Stored data
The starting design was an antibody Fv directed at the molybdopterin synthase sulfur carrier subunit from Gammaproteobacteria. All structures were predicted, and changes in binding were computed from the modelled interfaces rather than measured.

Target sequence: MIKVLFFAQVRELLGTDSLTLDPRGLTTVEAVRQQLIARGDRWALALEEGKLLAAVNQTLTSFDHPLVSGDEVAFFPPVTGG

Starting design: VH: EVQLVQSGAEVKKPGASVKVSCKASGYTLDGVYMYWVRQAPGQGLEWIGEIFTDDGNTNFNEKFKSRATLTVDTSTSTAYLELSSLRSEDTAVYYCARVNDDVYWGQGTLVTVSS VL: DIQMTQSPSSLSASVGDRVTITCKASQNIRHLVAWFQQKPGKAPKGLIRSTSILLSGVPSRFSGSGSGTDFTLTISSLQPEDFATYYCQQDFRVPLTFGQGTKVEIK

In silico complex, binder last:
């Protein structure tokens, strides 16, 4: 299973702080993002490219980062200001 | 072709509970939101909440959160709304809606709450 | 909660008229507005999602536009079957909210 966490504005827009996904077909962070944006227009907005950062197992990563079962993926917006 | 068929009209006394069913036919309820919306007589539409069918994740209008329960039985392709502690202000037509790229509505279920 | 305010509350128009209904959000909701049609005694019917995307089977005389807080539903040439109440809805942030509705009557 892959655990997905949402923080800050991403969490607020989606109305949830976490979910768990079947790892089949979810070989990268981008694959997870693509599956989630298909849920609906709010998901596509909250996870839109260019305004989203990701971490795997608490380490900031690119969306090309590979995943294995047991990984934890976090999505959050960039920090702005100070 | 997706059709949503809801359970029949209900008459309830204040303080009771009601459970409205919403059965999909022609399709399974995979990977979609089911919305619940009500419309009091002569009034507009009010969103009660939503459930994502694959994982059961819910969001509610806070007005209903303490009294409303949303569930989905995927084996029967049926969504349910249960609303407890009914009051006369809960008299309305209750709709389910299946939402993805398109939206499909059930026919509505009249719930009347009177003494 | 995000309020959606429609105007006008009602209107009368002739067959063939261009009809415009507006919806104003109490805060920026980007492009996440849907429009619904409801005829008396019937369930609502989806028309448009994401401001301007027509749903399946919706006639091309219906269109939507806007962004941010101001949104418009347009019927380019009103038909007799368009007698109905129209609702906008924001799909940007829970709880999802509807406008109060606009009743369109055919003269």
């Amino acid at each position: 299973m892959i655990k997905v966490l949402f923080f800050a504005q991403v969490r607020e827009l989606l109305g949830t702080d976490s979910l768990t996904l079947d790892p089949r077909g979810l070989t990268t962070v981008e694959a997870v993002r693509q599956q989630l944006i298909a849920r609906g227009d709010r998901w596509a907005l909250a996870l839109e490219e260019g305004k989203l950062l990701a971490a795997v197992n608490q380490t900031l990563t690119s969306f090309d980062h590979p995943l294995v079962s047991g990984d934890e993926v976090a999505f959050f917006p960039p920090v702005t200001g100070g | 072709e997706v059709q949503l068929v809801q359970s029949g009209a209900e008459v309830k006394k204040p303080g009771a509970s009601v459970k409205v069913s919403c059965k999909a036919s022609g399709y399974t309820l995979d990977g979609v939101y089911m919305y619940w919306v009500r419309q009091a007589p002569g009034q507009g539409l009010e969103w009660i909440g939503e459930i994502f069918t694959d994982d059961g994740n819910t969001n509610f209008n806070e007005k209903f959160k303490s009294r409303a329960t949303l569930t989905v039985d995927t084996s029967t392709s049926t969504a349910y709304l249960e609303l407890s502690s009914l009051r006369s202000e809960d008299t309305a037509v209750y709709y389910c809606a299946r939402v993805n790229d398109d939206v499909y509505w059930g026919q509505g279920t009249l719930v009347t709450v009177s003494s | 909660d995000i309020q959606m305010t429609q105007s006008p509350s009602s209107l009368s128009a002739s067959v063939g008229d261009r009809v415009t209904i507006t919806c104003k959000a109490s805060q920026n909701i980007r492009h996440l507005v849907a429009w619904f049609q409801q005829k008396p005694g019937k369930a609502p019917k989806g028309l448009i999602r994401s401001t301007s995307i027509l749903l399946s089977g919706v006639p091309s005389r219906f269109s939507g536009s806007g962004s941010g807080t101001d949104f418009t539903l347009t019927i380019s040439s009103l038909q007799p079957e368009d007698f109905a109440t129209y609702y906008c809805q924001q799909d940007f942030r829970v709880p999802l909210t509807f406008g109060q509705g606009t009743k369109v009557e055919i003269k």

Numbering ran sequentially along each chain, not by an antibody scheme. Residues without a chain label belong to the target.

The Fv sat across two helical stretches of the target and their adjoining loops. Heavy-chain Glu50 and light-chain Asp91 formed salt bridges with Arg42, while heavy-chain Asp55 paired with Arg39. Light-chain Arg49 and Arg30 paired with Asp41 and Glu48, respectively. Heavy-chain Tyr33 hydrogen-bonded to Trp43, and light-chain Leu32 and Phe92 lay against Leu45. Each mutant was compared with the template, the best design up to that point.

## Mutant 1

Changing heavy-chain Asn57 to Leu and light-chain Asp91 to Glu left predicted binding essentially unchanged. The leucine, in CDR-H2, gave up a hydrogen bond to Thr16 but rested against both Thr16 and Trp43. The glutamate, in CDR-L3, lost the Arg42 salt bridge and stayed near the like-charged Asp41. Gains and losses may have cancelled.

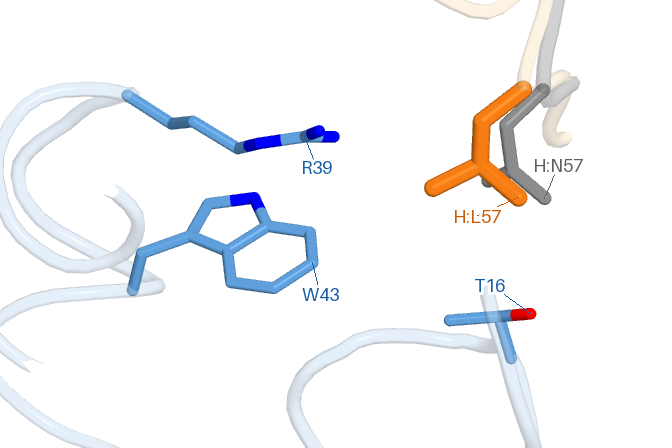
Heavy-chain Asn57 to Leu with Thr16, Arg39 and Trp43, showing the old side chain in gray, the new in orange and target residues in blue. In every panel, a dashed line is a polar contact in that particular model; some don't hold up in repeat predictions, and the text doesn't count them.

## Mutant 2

Problem details
Copy the data word for word. Pictures do not go in the copy.

Answer to this problem
The starting design was an antibody Fv directed at the molybdopterin synthase sulfur carrier subunit from Gammaproteobacteria. All structures were predicted, and changes in binding were computed from the modelled interfaces rather than measured.

Target sequence: MIKVLFFAQVRELLGTDSLTLDPRGLTTVEAVRQQLIARGDRWALALEEGKLLAAVNQTLTSFDHPLVSGDEVAFFPPVTGG

Starting design: VH: EVQLVQSGAEVKKPGASVKVSCKASGYTLDGVYMYWVRQAPGQGLEWIGEIFTDDGNTNFNEKFKSRATLTVDTSTSTAYLELSSLRSEDTAVYYCARVNDDVYWGQGTLVTVSS VL: DIQMTQSPSSLSASVGDRVTITCKASQNIRHLVAWFQQKPGKAPKGLIRSTSILLSGVPSRFSGSGSGTDFTLTISSLQPEDFATYYCQQDFRVPLTFGQGTKVEIK

In silico complex, binder last:
């Protein structure tokens, strides 16, 4: 299973702080993002490219980062200001 | 072709509970939101909440959160709304809606709450 | 909660008229507005999602536009079957909210 966490504005827009996904077909962070944006227009907005950062197992990563079962993926917006 | 068929009209006394069913036919309820919306007589539409069918994740209008329960039985392709502690202000037509790229509505279920 | 305010509350128009209904959000909701049609005694019917995307089977005389807080539903040439109440809805942030509705009557 892959655990997905949402923080800050991403969490607020989606109305949830976490979910768990079947790892089949979810070989990268981008694959997870693509599956989630298909849920609906709010998901596509909250996870839109260019305004989203990701971490795997608490380490900031690119969306090309590979995943294995047991990984934890976090999505959050960039920090702005100070 | 997706059709949503809801359970029949209900008459309830204040303080009771009601459970409205919403059965999909022609399709399974995979990977979609089911919305619940009500419309009091002569009034507009009010969103009660939503459930994502694959994982059961819910969001509610806070007005209903303490009294409303949303569930989905995927084996029967049926969504349910249960609303407890009914009051006369809960008299309305209750709709389910299946939402993805398109939206499909059930026919509505009249719930009347009177003494 | 995000309020959606429609105007006008009602209107009368002739067959063939261009009809415009507006919806104003109490805060920026980007492009996440849907429009619904409801005829008396019937369930609502989806028309448009994401401001301007027509749903399946919706006639091309219906269109939507806007962004941010101001949104418009347009019927380019009103038909007799368009007698109905129209609702906008924001799909940007829970709880999802509807406008109060606009009743369109055919003269």
């Amino acid at each position: 299973m892959i655990k997905v966490l949402f923080f800050a504005q991403v969490r607020e827009l989606l109305g949830t702080d976490s979910l768990t996904l079947d790892p089949r077909g979810l070989t990268t962070v981008e694959a997870v993002r693509q599956q989630l944006i298909a849920r609906g227009d709010r998901w596509a907005l909250a996870l839109e490219e260019g305004k989203l950062l990701a971490a795997v197992n608490q380490t900031l990563t690119s969306f090309d980062h590979p995943l294995v079962s047991g990984d934890e993926v976090a999505f959050f917006p960039p920090v702005t200001g100070g | 072709e997706v059709q949503l068929v809801q359970s029949g009209a209900e008459v309830k006394k204040p303080g009771a509970s009601v459970k409205v069913s919403c059965k999909a036919s022609g399709y399974t309820l995979d990977g979609v939101y089911m919305y619940w919306v009500r419309q009091a007589p002569g009034q507009g539409l009010e969103w009660i909440g939503e459930i994502f069918t694959d994982d059961g994740n819910t969001n509610f209008n806070e007005k209903f959160k303490s009294r409303a329960t949303l569930t989905v039985d995927t084996s029967t392709s049926t969504a349910y709304l249960e609303l407890s502690s009914l009051r006369s202000e809960d008299t309305a037509v209750y709709y389910c809606a299946r939402v993805n790229d398109d939206v499909y509505w059930g026919q509505g279920t009249l719930v009347t709450v009177s003494s | 909660d995000i309020q959606m305010t429609q105007s006008p509350s009602s209107l009368s128009a002739s067959v063939g008229d261009r009809v415009t209904i507006t919806c104003k959000a109490s805060q920026n909701i980007r492009h996440l507005v849907a429009w619904f049609q409801q005829k008396p005694g019937k369930a609502p019917k989806g028309l448009i999602r994401s401001t301007s995307i027509l749903l399946s089977g919706v006639p091309s005389r219906f269109s939507g536009s806007g962004s941010g807080t101001d949104f418009t539903l347009t019927i380019s040439s009103l038909q007799p079957e368009d007698f109905a109440t129209y609702y906008c809805q924001q799909d940007f942030r829970v709880p999802l909210t509807f406008g109060q509705g606009t009743k369109v009557e055919i003269k």

Numbering ran sequentially along each chain, not by an antibody scheme. Residues without a chain label belong to the target.

The Fv sat across two helical stretches of the target and their adjoining loops. Heavy-chain Glu50 and light-chain Asp91 formed salt bridges with Arg42, while heavy-chain Asp55 paired with Arg39. Light-chain Arg49 and Arg30 paired with Asp41 and Glu48, respectively. Heavy-chain Tyr33 hydrogen-bonded to Trp43, and light-chain Leu32 and Phe92 lay against Leu45. Each mutant was compared with the template, the best design up to that point.

## Mutant 1

Changing heavy-chain Asn57 to Leu and light-chain Asp91 to Glu left predicted binding essentially unchanged. The leucine, in CDR-H2, gave up a hydrogen bond to Thr16 but rested against both Thr16 and Trp43. The glutamate, in CDR-L3, lost the Arg42 salt bridge and stayed near the like-charged Asp41. Gains and losses may have cancelled.

Heavy-chain Asn57 to Leu with Thr16, Arg39 and Trp43, showing the old side chain in gray, the new in orange and target residues in blue. In every panel, a dashed line is a polar contact in that particular model; some don't hold up in repeat predictions, and the text doesn't count them.

## Mutant 2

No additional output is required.